I have cleaned the filter of our front loader. I found lots of unidentified gunk, a piece of broken plastic and, wedged in the mechanism, a 20 cent coin. So far, the washing machine is now behaving better. I have all my fingers crossed.

A subject I have been learning about lately is the benefits of spicey foods healthwise. I've known about garlic for a long time but now I am enthusiastic about ginger, particularly for its expectorant properties at the moment, and about chilli (good for the lungs). I've been learning about cayenne and heart health as well, though that doesn't seem so especially pertinent this week. I've also been learning about caprylic acid and coconut oil. So tonight's healthy soup comprised coconut oil, garlic, ginger, chillies, cumin, celery, carrot, yams and kale. With a little soya sauce on each bowl. Fionn could only manage the broth and my two year old routinely ignores dinner (she still got yoghurt with added probiotics, mandarins and avocado so not utterly bereft of goodness), but us adults, the ones on 24 hour nursing duty at the moment, at least we got some strength in our intestines.

An article in yesterday's Christchurch Press on widespread prescription of placebos to patients reinforced the value of being an informed adult who does not reach for the doctor for every sore throat. I found the assumption that precribing antibiotics was a 'harmless' placebo quite chilling. The importance of good gut flora, the problems of candida in the body, have been the subject of much of my health reading over the last 6-7 years. The way in which elements of the medical profession rides roughshod over a person's holistic health strikes me as not so very different from those of the big bankers on Wall Street and in London's 'City'.

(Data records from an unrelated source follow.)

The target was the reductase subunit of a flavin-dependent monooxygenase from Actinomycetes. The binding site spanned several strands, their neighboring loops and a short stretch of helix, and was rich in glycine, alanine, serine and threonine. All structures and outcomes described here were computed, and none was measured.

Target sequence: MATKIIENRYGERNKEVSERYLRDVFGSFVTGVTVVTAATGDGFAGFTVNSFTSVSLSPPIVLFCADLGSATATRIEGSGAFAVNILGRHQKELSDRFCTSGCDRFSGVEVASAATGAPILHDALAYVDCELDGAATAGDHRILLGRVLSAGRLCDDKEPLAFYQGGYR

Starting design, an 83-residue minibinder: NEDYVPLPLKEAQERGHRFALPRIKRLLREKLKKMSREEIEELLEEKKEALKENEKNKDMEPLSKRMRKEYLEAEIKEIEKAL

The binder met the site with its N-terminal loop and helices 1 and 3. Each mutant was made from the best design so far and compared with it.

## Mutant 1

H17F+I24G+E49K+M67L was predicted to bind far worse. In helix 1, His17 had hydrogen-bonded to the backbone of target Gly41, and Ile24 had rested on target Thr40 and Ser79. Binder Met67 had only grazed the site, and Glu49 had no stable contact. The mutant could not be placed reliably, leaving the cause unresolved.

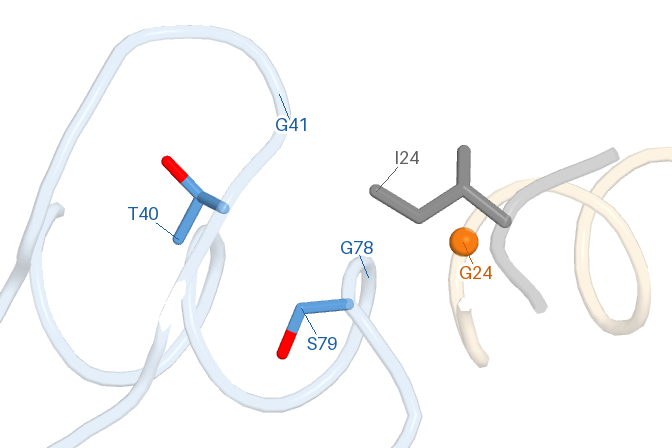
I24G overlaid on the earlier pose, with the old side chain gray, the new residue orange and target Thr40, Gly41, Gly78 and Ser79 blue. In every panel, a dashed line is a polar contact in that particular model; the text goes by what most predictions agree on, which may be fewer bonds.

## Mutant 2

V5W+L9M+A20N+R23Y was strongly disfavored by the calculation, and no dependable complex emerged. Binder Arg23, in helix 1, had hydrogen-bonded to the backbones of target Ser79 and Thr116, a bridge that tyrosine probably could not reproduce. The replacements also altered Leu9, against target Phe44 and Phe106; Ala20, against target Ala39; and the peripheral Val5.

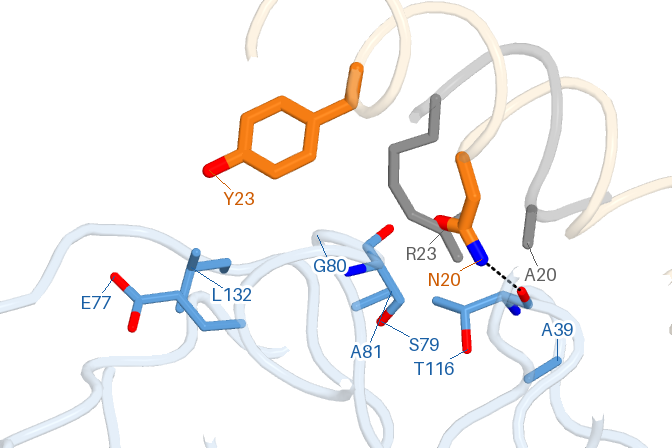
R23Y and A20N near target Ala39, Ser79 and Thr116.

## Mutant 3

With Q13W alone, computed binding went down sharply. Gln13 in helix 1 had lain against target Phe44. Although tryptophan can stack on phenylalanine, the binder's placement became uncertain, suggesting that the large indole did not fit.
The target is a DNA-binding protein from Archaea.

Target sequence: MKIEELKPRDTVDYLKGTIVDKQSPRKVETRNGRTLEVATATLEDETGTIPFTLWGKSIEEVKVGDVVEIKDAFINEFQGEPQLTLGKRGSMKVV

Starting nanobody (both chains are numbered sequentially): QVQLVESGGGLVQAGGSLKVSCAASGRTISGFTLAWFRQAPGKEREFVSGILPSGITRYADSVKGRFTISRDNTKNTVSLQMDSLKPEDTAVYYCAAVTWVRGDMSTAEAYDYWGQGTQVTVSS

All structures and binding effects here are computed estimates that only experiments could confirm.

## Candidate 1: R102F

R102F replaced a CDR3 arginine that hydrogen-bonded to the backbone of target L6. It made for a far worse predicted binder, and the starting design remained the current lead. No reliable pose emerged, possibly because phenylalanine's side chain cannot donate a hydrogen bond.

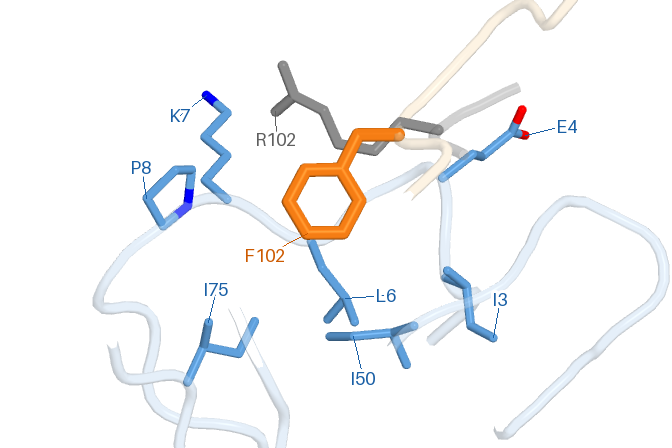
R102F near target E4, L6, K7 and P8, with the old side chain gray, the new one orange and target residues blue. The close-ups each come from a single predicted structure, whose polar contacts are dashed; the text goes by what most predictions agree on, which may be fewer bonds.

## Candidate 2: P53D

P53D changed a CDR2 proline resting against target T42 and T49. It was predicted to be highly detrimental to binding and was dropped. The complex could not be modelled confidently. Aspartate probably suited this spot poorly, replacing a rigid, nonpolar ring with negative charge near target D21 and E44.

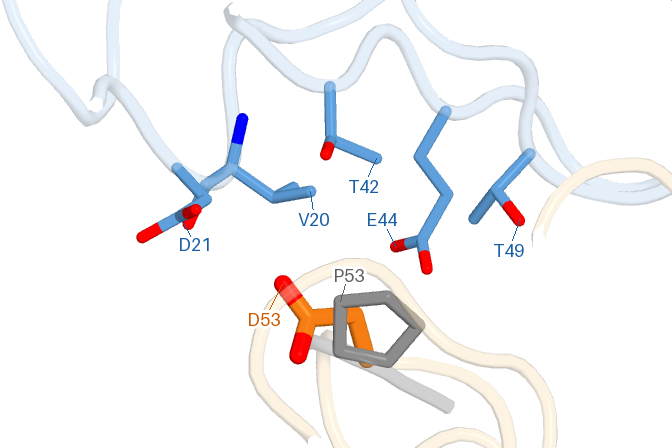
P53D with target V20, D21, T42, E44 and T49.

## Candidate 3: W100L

The best thing anyone with a tiny piece of outside space can do in these tightened times (oh boy do I disbelieve the idea thrown out by the big guys that the recession tide is turning - they just want to get us spending again for their benefit, not our own), is to grow some garlic.


Sharonnz said…
I'm reminded of that ol' mantra "The personal is political";-)
Corrine said…
Oh wow I wish I could get going with the garlic...My garden is frozen solid.
I have a great recipe for elderberry syrup cough mixture if you want it. Makes a fantastic cold and flu remedy, and doesn't taste too bad either.
Sharon, yup. Cliche but very accurate.

Corrine I would love the elderberry syrup cough mixture recipe please. What things grow well at your place? I remember travelling to Central Otago, Becks on the way to St Bathans, in mid winter and seeing my first hoar (sp?) frost. So very beautiful.
Corrine said…
I've just posted it on my blog. It is very adaptable...add or subtract what ever you want. I found the Modern Herbal online as well so you can read about the herbs as well. Very handy.